ASSIGNMENT:
In the material below, the lines from the one containing "The target sequence" through the one containing "The starting antibody" are to be given again exactly, ends included, and no others.

▽

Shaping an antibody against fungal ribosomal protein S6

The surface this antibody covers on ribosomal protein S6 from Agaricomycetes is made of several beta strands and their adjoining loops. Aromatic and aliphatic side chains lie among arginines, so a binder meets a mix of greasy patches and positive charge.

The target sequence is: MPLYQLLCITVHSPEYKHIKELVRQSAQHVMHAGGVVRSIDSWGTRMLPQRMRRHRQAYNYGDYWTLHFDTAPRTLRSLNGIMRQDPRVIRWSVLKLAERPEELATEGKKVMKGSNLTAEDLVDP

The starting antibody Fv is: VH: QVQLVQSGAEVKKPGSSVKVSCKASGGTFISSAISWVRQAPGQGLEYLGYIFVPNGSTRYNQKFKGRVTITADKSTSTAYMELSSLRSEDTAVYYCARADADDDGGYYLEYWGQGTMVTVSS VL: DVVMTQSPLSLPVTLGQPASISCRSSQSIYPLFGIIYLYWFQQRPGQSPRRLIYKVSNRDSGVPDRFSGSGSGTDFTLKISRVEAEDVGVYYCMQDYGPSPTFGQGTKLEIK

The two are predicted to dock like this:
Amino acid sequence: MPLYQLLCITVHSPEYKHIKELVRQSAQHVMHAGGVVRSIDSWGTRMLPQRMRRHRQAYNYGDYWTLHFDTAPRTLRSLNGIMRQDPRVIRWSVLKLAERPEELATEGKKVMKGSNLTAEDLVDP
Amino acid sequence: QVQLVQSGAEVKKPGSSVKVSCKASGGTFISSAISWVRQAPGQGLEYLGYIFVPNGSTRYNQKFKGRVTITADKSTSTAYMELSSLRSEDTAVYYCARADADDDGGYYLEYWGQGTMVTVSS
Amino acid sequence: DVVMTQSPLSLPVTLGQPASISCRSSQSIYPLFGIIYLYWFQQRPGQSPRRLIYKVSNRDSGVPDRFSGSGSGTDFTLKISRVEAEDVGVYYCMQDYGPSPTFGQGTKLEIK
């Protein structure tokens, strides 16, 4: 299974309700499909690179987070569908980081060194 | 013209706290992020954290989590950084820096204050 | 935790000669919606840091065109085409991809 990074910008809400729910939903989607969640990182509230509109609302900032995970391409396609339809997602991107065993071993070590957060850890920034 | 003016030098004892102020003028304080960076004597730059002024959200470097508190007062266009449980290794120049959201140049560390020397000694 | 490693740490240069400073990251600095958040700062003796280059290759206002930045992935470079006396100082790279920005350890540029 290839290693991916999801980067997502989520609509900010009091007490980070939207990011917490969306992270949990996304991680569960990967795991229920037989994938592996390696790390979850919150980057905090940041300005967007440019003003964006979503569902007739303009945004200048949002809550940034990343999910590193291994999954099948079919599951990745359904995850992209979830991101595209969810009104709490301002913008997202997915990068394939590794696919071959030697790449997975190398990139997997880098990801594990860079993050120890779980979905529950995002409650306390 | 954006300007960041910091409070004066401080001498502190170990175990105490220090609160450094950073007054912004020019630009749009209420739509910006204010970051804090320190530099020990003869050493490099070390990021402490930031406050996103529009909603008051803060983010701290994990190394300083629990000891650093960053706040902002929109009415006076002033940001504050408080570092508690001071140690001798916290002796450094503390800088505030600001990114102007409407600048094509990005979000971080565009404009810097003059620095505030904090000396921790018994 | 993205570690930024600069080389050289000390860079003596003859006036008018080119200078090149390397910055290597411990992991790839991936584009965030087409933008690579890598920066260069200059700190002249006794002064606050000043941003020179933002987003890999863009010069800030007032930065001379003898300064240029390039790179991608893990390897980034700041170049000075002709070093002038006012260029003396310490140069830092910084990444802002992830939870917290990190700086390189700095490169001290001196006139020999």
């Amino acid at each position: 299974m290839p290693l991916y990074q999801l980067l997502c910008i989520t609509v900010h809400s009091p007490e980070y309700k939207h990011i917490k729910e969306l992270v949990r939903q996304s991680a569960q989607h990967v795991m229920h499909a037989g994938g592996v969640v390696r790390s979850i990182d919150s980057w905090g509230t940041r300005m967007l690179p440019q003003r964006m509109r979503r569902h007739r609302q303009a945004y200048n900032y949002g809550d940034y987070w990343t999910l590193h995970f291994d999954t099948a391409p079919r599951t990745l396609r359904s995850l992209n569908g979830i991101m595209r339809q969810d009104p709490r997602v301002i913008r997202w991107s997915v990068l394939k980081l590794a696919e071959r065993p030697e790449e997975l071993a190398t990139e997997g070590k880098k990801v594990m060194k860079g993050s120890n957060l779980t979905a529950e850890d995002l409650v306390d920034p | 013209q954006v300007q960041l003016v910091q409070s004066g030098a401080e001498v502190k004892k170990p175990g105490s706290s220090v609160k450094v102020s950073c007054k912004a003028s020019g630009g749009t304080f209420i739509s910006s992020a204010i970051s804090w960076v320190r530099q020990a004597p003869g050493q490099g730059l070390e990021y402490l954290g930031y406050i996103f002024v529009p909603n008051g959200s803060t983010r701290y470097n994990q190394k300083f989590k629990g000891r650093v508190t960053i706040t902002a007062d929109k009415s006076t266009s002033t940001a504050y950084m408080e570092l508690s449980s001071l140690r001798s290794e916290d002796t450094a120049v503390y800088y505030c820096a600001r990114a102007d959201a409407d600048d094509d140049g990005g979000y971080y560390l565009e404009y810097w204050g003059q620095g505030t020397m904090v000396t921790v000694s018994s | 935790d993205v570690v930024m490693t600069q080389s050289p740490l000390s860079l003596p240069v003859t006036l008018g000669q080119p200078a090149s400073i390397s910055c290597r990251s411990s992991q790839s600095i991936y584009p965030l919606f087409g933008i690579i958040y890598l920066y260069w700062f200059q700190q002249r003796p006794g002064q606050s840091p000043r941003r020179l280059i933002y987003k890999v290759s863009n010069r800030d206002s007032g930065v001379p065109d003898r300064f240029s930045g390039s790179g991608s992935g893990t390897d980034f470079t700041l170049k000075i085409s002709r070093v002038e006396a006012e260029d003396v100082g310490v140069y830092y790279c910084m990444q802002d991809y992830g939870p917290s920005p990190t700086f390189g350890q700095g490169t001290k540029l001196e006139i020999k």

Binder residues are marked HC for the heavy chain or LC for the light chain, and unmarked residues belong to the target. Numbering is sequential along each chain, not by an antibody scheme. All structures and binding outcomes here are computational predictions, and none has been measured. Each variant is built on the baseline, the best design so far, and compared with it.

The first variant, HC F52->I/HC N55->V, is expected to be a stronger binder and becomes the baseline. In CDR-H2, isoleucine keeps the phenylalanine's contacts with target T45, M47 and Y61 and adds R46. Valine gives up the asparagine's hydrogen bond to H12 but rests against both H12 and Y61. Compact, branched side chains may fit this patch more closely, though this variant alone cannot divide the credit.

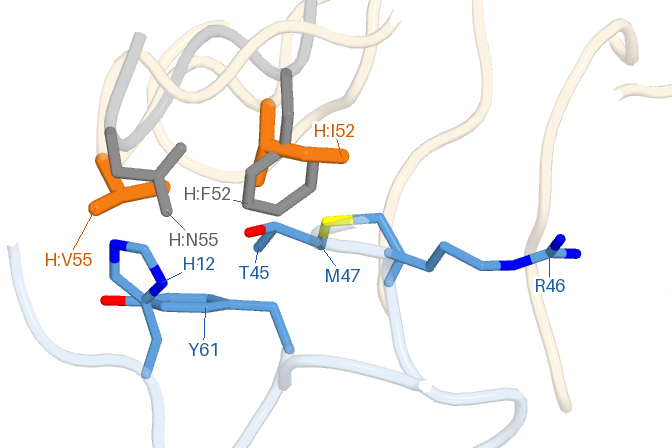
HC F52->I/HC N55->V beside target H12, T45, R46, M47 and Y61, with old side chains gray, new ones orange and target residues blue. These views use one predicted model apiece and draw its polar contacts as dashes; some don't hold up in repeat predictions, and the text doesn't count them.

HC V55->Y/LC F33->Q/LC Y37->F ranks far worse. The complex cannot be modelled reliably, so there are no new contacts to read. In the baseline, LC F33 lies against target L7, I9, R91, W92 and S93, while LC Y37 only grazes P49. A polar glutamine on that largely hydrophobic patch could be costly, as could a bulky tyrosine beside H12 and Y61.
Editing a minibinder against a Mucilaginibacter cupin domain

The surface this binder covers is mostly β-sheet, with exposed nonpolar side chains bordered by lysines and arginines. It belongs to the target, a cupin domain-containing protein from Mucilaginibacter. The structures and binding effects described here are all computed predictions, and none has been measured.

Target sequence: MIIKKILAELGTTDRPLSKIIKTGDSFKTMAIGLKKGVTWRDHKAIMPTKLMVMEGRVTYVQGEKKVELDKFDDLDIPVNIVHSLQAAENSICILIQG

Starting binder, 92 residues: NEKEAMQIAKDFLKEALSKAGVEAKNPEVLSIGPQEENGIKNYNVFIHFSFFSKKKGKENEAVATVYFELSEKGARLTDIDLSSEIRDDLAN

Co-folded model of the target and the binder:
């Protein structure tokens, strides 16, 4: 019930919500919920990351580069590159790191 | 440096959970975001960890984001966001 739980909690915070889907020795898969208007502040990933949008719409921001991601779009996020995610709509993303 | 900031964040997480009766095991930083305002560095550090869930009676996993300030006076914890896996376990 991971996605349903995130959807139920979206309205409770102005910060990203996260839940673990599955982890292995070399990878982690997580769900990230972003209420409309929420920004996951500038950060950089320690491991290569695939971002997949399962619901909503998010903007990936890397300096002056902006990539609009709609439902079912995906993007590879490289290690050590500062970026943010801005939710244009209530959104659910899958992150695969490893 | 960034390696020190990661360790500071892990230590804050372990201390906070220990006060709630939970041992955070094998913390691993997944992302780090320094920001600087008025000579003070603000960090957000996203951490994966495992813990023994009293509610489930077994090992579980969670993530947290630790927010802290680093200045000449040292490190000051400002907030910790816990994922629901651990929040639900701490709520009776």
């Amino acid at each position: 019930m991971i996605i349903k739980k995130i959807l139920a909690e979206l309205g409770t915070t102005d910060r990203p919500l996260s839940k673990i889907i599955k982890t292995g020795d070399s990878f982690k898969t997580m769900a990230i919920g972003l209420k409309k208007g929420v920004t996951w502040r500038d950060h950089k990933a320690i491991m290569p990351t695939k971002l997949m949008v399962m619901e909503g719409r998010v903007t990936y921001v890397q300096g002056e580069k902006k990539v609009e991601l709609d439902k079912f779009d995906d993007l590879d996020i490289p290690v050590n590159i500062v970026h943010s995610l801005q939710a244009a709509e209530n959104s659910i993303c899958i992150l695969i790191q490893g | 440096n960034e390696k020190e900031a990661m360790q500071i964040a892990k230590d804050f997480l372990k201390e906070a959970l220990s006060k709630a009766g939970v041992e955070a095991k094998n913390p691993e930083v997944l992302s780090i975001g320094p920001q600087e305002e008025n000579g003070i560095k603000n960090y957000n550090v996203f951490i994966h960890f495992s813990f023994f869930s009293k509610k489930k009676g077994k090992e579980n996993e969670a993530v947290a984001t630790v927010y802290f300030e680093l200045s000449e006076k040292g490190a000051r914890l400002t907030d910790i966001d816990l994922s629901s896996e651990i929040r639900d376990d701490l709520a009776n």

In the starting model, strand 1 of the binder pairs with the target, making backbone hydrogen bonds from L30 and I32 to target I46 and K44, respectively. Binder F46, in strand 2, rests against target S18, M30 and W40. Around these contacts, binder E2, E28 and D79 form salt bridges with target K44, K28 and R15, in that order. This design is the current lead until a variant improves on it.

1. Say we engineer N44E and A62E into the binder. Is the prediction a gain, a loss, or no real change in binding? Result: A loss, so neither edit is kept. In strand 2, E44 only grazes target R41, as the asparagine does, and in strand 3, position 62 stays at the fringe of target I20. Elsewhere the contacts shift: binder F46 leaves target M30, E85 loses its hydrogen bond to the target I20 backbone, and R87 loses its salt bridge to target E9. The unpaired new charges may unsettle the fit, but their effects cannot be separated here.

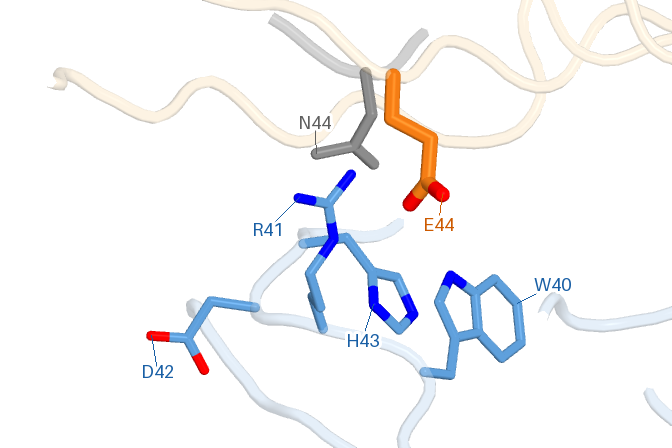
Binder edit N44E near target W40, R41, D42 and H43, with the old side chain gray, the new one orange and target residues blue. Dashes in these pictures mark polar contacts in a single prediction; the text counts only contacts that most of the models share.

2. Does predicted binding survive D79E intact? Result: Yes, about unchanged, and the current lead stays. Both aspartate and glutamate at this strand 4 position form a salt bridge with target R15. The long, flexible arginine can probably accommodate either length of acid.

△

YOUR RESPONSE:
The target sequence is: MPLYQLLCITVHSPEYKHIKELVRQSAQHVMHAGGVVRSIDSWGTRMLPQRMRRHRQAYNYGDYWTLHFDTAPRTLRSLNGIMRQDPRVIRWSVLKLAERPEELATEGKKVMKGSNLTAEDLVDP

The starting antibody Fv is: VH: QVQLVQSGAEVKKPGSSVKVSCKASGGTFISSAISWVRQAPGQGLEYLGYIFVPNGSTRYNQKFKGRVTITADKSTSTAYMELSSLRSEDTAVYYCARADADDDGGYYLEYWGQGTMVTVSS VL: DVVMTQSPLSLPVTLGQPASISCRSSQSIYPLFGIIYLYWFQQRPGQSPRRLIYKVSNRDSGVPDRFSGSGSGTDFTLKISRVEAEDVGVYYCMQDYGPSPTFGQGTKLEIK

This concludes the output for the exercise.